*RECORDS PROVIDED:*

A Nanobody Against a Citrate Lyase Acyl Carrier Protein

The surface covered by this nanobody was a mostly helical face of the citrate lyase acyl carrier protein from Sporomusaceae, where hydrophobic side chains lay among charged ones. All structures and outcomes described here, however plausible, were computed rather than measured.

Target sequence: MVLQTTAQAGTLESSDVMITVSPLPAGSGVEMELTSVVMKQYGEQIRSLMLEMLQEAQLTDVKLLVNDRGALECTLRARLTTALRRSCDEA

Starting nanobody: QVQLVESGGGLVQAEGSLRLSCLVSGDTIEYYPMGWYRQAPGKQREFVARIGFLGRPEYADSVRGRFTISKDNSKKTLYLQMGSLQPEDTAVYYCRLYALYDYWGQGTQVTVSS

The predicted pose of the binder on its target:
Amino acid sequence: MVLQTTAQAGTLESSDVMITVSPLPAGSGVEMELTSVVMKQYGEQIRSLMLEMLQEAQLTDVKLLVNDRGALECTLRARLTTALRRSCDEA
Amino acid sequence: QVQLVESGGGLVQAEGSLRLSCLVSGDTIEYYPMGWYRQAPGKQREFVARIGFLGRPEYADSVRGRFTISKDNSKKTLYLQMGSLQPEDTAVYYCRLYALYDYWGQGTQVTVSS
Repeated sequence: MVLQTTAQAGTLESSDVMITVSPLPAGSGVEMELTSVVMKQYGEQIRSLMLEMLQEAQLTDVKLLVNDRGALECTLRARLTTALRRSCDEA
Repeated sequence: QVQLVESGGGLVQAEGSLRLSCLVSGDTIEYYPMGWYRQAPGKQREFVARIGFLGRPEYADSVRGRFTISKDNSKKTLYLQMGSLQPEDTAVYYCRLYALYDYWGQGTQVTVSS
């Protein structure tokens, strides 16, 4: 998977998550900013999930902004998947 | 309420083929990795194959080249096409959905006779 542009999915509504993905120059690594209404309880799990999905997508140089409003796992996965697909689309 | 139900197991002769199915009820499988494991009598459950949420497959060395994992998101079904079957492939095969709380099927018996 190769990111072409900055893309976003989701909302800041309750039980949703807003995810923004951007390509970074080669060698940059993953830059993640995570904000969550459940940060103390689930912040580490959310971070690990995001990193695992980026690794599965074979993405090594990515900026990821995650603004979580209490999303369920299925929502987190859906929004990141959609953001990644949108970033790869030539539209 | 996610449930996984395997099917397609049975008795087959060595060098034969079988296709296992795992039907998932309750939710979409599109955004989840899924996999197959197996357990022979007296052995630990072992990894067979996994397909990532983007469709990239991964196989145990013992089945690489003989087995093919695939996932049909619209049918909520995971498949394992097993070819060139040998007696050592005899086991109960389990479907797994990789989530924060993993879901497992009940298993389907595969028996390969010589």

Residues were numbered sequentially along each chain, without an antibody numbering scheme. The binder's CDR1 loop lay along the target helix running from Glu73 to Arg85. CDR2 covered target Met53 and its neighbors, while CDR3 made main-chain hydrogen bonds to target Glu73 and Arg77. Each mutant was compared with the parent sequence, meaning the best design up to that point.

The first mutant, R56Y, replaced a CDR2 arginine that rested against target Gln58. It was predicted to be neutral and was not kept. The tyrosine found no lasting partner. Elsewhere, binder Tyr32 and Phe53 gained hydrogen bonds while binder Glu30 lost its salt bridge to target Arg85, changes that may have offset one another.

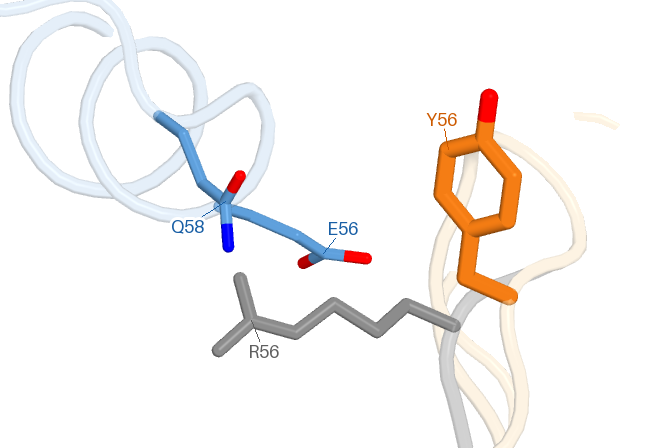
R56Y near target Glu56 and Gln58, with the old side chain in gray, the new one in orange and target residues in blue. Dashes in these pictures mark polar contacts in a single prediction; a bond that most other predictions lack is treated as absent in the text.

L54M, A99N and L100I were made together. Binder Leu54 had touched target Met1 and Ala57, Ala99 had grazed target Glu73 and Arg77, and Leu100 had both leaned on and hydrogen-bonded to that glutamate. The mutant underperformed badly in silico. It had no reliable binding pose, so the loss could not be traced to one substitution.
==
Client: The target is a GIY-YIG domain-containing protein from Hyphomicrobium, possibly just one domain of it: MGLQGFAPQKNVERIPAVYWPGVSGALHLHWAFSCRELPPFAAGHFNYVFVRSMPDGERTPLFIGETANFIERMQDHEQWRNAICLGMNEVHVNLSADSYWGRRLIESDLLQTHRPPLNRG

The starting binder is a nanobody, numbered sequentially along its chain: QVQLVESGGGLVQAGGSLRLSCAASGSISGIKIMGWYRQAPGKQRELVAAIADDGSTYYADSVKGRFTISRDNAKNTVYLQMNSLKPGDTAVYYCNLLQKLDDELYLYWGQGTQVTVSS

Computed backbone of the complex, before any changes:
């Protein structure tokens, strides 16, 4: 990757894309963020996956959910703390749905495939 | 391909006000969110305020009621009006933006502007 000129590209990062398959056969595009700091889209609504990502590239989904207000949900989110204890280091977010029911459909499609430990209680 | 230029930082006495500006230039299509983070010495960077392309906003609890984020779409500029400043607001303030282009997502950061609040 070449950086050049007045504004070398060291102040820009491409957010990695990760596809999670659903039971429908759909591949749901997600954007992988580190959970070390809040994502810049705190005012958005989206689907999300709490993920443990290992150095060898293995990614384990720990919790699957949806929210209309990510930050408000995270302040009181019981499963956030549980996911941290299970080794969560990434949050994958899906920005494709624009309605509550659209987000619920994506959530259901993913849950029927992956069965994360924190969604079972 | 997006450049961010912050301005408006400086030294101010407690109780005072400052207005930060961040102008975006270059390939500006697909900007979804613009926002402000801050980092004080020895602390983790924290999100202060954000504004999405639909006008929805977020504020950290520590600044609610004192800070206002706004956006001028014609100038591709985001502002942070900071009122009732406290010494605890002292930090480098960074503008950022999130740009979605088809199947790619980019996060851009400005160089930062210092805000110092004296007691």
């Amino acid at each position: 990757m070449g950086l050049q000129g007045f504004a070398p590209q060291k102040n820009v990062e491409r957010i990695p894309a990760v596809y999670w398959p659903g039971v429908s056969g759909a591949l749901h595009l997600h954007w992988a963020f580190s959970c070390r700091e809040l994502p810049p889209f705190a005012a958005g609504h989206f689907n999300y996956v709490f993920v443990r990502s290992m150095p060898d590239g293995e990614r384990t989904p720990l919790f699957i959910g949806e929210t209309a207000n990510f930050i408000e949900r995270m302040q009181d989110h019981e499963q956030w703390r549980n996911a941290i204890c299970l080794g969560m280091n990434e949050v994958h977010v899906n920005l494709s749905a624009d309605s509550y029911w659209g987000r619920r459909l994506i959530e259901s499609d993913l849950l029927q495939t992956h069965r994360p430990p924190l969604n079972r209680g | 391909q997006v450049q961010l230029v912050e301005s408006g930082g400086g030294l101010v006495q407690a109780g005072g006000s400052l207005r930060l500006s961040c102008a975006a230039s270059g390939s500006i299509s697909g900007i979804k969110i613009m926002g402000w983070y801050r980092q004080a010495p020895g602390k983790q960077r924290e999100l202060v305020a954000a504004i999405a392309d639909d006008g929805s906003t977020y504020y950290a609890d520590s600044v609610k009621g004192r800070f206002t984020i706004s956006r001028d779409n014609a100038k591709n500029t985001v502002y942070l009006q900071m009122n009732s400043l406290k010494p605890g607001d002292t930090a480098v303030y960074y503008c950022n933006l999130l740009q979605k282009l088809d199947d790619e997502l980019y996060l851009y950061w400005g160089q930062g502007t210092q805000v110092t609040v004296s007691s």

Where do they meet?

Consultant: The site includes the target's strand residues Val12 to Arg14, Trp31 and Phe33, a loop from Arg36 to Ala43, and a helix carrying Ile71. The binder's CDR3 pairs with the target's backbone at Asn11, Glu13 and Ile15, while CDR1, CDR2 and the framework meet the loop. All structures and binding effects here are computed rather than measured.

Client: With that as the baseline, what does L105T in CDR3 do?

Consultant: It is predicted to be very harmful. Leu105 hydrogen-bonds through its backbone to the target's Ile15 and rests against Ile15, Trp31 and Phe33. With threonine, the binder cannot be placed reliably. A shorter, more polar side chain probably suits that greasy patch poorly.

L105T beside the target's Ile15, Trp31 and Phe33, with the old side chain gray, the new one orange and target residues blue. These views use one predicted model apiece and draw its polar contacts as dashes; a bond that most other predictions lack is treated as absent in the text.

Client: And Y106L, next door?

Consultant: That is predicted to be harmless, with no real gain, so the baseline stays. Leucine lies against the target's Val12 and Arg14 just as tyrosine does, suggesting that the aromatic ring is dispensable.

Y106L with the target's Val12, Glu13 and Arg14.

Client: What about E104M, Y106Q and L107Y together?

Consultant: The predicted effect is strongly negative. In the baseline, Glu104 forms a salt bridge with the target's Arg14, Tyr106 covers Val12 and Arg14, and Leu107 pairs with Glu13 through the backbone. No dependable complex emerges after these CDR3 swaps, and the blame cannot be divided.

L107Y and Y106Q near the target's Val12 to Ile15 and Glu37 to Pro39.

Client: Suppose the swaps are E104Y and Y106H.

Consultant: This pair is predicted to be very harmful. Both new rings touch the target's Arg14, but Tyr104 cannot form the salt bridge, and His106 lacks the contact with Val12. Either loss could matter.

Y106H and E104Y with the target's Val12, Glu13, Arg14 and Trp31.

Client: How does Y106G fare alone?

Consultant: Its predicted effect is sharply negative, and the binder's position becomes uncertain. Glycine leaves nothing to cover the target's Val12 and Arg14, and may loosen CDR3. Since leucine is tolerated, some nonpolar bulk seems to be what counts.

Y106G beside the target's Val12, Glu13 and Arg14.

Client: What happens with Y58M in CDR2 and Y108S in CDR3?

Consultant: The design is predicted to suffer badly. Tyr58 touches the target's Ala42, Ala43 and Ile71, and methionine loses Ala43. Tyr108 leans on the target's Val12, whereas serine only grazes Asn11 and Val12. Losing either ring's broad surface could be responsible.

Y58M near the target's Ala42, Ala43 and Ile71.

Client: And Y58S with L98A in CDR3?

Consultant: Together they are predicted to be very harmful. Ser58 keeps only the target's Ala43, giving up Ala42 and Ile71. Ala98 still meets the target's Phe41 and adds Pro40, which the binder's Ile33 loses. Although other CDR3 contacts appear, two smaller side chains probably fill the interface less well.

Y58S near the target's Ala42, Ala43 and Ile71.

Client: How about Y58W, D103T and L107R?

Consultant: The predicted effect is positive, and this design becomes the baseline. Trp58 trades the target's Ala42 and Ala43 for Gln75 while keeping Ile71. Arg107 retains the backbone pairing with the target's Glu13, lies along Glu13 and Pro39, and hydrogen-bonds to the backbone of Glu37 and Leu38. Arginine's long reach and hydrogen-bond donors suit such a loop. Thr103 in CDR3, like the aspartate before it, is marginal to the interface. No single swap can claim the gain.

*ACTIVITY:* Give back the records above exactly, limited to the lines between the one holding "Client: And Y106L, next door?" and the one holding "Client: What about", inclusive.

*YOUR SOLUTION:*
Client: And Y106L, next door?

Consultant: That is predicted to be harmless, with no real gain, so the baseline stays. Leucine lies against the target's Val12 and Arg14 just as tyrosine does, suggesting that the aromatic ring is dispensable.

Y106L with the target's Val12, Glu13 and Arg14.

Client: What about E104M, Y106Q and L107Y together?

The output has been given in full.